Where there has been payment of the price of land, under a parol agreement for the sale of it, an action will lie to recover damages for the non-performance of such a contract.
This was an action on the case, to recover damages, for the breach of an agreement to sell and convey to the plaintiff, in fee-simple, a tract of land in Westmoreland county.
Hallowell, for the plaintiff,
offered parol evidence of the agreement, as stated in the declaration; of the payment of the price of the land; of the defendant’s subsequent acknowledgment of the sale and payment; and of the defendant’s refusal to execute a conveyance.

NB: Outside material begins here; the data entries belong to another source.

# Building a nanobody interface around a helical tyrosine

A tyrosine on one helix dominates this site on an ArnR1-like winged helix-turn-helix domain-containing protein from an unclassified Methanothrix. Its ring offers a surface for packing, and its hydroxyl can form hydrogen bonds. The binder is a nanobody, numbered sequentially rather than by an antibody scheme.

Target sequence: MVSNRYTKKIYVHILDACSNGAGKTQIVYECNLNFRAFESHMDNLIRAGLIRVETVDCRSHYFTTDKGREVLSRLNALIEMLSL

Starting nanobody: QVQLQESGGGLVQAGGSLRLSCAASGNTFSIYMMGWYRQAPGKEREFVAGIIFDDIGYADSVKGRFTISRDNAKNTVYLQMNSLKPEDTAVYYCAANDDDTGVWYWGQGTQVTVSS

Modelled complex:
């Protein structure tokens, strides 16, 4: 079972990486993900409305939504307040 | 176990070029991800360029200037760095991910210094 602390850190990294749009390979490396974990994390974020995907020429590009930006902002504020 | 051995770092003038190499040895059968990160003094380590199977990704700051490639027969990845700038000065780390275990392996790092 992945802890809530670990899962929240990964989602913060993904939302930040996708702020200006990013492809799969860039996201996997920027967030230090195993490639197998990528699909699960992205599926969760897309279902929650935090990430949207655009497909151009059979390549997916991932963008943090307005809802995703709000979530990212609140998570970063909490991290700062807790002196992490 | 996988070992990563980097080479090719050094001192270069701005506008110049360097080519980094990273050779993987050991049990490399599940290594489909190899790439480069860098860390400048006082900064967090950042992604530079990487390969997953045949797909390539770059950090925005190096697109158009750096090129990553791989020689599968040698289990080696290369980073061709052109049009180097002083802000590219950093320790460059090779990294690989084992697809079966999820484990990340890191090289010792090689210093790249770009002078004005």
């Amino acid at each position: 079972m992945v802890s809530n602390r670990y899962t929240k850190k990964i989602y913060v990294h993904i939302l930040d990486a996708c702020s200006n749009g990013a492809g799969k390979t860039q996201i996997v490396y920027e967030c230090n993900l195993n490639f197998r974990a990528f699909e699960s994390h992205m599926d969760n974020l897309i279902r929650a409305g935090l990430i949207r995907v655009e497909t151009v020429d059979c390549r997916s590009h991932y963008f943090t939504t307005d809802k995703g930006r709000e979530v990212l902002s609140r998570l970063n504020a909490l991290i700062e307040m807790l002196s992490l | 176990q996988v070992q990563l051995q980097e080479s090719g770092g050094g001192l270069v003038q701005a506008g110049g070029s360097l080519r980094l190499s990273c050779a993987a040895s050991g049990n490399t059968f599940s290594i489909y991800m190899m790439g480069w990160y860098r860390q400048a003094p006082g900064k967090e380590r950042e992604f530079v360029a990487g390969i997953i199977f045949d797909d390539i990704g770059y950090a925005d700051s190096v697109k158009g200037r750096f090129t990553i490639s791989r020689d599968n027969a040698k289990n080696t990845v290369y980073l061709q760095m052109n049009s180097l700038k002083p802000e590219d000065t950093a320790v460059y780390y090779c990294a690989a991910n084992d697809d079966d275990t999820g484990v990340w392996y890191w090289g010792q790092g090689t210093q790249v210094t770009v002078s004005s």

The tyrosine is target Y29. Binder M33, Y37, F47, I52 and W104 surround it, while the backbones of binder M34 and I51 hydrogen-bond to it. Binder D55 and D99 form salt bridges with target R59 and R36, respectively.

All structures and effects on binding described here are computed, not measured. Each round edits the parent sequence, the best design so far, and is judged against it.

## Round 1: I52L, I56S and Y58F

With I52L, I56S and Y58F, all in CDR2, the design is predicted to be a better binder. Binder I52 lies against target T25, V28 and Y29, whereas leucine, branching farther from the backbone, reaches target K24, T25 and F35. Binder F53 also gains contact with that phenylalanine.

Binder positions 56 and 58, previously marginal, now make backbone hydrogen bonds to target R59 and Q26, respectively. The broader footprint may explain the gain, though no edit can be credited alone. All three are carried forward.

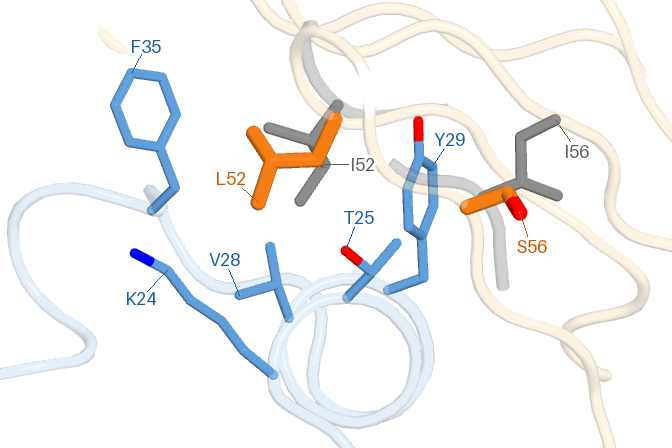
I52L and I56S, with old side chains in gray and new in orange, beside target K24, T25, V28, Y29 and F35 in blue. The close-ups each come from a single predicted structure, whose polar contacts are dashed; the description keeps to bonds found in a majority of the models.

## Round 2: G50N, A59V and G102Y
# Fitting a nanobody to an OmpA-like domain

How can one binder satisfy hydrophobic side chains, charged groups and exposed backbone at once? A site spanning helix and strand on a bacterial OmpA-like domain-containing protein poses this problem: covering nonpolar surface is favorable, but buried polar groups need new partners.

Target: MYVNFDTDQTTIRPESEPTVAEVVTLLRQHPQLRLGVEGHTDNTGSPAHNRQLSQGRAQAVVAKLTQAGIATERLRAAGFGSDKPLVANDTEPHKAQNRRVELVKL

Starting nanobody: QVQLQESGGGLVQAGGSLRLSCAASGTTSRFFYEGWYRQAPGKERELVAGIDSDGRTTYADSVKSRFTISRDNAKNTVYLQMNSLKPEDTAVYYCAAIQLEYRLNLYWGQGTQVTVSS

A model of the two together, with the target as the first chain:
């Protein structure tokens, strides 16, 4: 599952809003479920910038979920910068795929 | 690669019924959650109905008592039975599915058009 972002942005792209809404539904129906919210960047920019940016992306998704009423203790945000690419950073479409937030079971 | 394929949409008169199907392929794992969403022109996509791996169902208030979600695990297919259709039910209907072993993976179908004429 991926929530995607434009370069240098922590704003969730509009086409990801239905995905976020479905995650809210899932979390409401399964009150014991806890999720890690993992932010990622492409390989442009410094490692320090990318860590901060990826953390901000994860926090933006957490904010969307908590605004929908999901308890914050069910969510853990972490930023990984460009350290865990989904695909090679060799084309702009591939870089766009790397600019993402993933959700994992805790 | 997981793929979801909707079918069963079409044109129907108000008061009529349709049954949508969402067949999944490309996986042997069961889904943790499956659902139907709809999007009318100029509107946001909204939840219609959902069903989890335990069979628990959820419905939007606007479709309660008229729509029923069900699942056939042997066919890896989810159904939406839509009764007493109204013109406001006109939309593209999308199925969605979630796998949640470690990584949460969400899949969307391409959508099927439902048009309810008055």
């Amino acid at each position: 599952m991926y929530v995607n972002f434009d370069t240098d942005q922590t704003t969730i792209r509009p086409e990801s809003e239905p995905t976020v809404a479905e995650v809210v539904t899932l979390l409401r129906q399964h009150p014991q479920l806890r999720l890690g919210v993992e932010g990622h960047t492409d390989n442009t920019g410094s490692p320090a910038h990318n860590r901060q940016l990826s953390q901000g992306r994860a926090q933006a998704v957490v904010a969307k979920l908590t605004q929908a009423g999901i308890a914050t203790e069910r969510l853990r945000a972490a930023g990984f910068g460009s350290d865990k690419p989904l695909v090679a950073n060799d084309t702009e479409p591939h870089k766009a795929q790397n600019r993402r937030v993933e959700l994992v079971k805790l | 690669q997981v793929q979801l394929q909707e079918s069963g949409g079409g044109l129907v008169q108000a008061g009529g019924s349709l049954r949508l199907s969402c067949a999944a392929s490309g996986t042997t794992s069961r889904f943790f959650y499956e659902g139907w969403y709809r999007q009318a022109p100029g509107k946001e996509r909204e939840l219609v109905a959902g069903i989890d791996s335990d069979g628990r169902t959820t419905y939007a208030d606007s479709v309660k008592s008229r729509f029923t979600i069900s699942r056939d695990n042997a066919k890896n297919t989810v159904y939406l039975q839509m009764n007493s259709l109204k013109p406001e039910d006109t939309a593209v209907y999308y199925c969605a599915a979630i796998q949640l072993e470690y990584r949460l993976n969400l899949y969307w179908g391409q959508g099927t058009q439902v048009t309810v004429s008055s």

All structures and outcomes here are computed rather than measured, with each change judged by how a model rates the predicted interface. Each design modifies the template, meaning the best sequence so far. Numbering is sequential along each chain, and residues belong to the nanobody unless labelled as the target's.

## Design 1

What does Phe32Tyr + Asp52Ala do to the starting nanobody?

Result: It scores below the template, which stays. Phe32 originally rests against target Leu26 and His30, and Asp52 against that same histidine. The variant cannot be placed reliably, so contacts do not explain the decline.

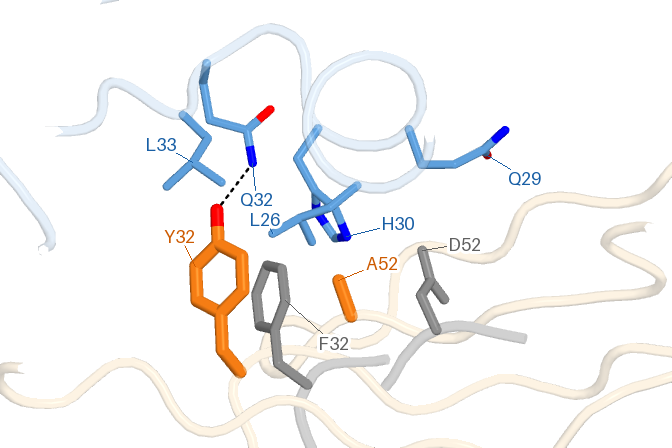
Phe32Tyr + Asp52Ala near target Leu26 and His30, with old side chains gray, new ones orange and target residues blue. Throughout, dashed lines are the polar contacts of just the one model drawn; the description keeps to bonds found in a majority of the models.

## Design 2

S. Levy, for the defendant,
objected to any proof of a parol agreement, for the sale of lands in fee-simple, as the act for the prevention of frauds and perjuries (1 Dali. Laws, 640 ; 1 Sm. Laws, 389), required, expressly, that all such agreements, to have the full effect, must be put in writing, and be signed by the partios, or their agents. But—
This case was tried at msiprius, on the 26th of August 1796, before McKean, Chief Justice, and Shippen and Smith, Justices, and there was a verdict for the plaintiff. It appears by the record, that two witnesses were examined.
Clyde v. Clyde, 1 Yeates 92; Sedam v. Shaffer, 5 W. & S. 529; Meason v. Kaine, 63 Penn. St. 335; s. c. 67 Id. 126; Thompson v. Sheplar, 72 Id. 160.

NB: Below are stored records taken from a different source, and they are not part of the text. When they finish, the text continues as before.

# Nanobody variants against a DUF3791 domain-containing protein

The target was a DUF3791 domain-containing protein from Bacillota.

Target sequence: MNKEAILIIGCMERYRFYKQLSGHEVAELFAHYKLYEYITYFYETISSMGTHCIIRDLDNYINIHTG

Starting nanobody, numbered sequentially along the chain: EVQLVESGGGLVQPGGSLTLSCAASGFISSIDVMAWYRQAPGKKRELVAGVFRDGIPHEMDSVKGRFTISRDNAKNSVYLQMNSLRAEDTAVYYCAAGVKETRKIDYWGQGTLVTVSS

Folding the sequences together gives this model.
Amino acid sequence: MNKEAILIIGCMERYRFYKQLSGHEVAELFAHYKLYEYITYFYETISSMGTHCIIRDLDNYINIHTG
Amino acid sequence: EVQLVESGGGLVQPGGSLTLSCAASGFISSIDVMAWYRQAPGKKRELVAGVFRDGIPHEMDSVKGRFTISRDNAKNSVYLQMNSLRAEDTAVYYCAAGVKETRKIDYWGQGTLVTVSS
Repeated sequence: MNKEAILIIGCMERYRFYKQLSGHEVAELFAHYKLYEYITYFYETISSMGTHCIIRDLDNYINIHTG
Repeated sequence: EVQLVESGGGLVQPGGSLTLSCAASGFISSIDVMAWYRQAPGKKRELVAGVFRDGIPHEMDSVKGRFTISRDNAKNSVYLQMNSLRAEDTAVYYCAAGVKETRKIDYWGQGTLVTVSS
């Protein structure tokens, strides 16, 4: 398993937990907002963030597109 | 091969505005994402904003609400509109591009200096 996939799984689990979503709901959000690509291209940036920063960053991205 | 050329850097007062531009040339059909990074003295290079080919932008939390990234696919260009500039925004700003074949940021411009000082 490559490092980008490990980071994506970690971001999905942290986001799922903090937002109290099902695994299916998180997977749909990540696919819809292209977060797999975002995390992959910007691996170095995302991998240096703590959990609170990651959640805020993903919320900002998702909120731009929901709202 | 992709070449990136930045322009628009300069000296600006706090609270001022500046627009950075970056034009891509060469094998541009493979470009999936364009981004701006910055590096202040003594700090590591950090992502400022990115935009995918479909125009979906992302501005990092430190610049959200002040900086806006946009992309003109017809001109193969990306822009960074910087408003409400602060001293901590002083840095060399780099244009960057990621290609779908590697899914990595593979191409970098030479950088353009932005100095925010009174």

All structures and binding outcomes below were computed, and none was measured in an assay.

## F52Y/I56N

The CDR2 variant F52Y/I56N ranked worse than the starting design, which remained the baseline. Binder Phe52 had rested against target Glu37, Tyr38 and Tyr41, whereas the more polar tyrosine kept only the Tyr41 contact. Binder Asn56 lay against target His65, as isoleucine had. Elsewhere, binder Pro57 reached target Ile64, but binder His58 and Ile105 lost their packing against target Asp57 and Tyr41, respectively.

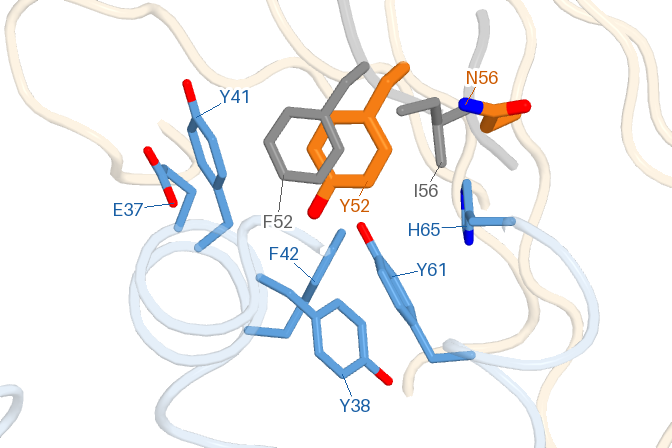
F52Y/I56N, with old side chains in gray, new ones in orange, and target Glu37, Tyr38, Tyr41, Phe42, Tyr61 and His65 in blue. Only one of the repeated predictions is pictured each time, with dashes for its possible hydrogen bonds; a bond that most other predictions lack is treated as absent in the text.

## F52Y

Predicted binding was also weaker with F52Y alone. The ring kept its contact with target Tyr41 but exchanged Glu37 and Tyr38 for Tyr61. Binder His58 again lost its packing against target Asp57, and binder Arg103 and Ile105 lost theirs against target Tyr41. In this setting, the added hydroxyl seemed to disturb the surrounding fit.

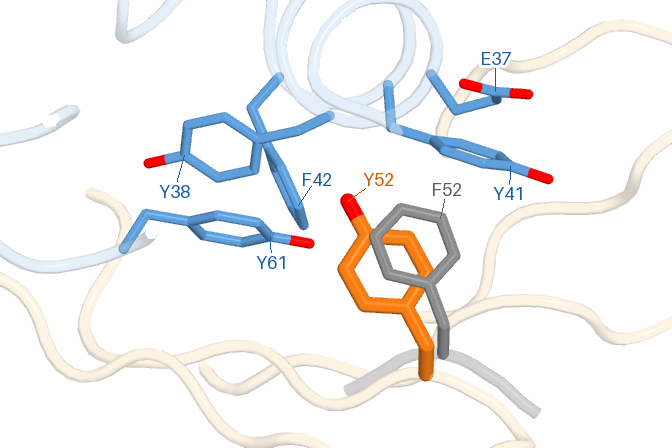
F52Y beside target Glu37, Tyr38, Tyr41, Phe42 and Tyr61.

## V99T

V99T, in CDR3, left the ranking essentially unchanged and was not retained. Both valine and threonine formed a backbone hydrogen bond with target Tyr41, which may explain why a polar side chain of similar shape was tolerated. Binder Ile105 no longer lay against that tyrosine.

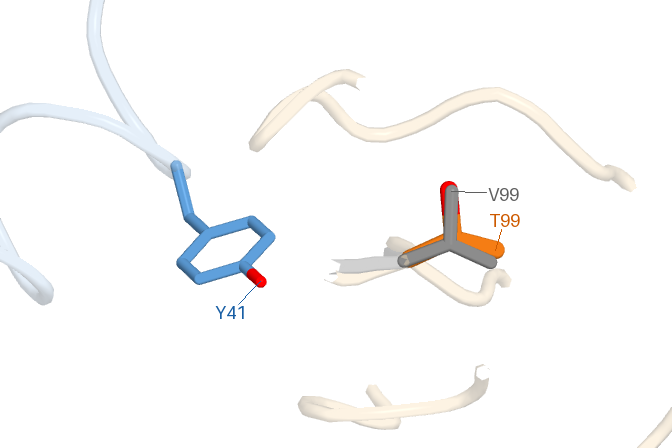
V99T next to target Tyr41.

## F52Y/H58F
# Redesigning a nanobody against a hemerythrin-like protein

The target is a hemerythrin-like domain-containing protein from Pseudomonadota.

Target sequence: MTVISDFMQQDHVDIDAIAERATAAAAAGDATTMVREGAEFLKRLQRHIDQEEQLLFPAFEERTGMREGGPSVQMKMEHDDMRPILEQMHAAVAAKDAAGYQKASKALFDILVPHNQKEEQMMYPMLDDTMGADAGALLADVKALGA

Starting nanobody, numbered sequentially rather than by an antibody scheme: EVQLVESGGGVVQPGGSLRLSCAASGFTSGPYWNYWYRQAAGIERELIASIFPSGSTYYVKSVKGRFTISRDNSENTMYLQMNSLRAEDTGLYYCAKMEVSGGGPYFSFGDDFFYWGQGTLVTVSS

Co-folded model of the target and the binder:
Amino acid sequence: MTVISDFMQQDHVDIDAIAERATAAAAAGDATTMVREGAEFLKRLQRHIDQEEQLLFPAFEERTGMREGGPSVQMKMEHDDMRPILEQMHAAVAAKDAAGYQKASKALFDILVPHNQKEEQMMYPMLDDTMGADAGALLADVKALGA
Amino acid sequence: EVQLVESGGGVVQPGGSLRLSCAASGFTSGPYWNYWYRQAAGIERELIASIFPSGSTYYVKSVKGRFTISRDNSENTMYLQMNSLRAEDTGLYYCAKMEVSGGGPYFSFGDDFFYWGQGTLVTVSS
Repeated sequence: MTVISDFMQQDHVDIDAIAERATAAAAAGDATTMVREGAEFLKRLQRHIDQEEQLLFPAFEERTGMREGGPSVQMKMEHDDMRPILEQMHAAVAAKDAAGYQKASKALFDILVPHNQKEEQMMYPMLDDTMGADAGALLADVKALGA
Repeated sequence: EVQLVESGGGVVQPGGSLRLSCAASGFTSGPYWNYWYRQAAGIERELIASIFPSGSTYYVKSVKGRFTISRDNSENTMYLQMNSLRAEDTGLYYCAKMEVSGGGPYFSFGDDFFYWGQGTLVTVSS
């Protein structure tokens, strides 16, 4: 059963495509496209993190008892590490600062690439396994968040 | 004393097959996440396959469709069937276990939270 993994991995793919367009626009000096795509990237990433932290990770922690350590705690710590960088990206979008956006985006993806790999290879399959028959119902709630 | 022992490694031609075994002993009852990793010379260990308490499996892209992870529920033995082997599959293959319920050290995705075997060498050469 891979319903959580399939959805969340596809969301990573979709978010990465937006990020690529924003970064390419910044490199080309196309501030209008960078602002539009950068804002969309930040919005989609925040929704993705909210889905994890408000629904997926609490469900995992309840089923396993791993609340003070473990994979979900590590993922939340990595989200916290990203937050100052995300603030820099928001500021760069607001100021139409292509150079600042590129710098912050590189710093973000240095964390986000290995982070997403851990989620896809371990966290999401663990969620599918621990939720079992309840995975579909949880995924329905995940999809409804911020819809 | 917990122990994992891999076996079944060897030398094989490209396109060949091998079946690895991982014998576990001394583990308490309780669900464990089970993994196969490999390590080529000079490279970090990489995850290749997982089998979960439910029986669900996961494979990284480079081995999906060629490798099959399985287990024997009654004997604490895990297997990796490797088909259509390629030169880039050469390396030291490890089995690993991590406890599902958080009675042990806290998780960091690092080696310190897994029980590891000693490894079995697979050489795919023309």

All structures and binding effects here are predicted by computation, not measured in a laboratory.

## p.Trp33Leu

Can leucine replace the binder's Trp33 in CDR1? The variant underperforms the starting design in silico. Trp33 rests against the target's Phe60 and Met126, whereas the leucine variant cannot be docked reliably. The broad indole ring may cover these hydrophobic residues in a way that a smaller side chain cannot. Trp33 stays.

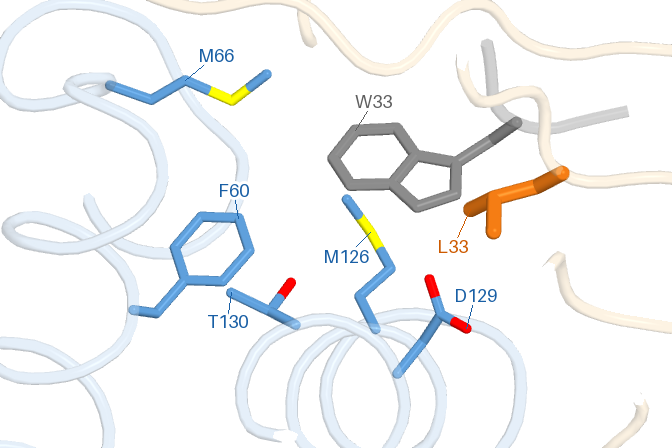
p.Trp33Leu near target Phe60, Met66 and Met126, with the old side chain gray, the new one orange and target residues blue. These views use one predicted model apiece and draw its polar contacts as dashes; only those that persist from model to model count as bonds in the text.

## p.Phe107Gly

[MAJORITY — By the Court.]
By the Court.
— The payment of the consideration-money may, certainly, be proved by parol evidence. The agreement being then executed by one of the parties, is not affected by the act of assembly; and it is settled, that the English statute against frauds and perjuries was never extended to Pennsylvania. The act of assembly does not make a parol agreement for the sale of lands, void ; though it restricts the operation of the agreement, as to the acquisition of an interest in the land, and no title in fee-simple can be derived under it. But, certainly, an action will lie to recover damages for the non-performance of such an agreement.
The objection to the evidence overruled.
5) Though the decision in this case is perfectly correct, yet the dictum of the court when ruling the question of evidence before them, must be attributed to the hurry of a jury-trial; for no aid from the doctrine of part performance could be necessary, in a case which depended for support, not upon the agreement being taken out of the operation of the act of assembly, by the equity arising from part performance of it, but upon the ground that the agreement was not rendered void by the act.
Ewing v. Tees, 1 Binn. 460, in which Chief Justice Tilghman says, “in several cases at nisi prius, damages have been recovered on parol contracts for the sale of land.”
As to the measure of damages, see Ellet v. Paxson, 2 W. & S. 418; Meason v. Kaine, 63 Penn. St. 335; s. c. 67 Id. 126; Bouser v. Cessna, 62 Id. 148; Harris v. Harris, 70 Id. 170. If no expenses have been incurred on the faith of the agreement, only nominal damages are recoverable. McCafferty v. Griswold, 29 Pitts L. J. 269.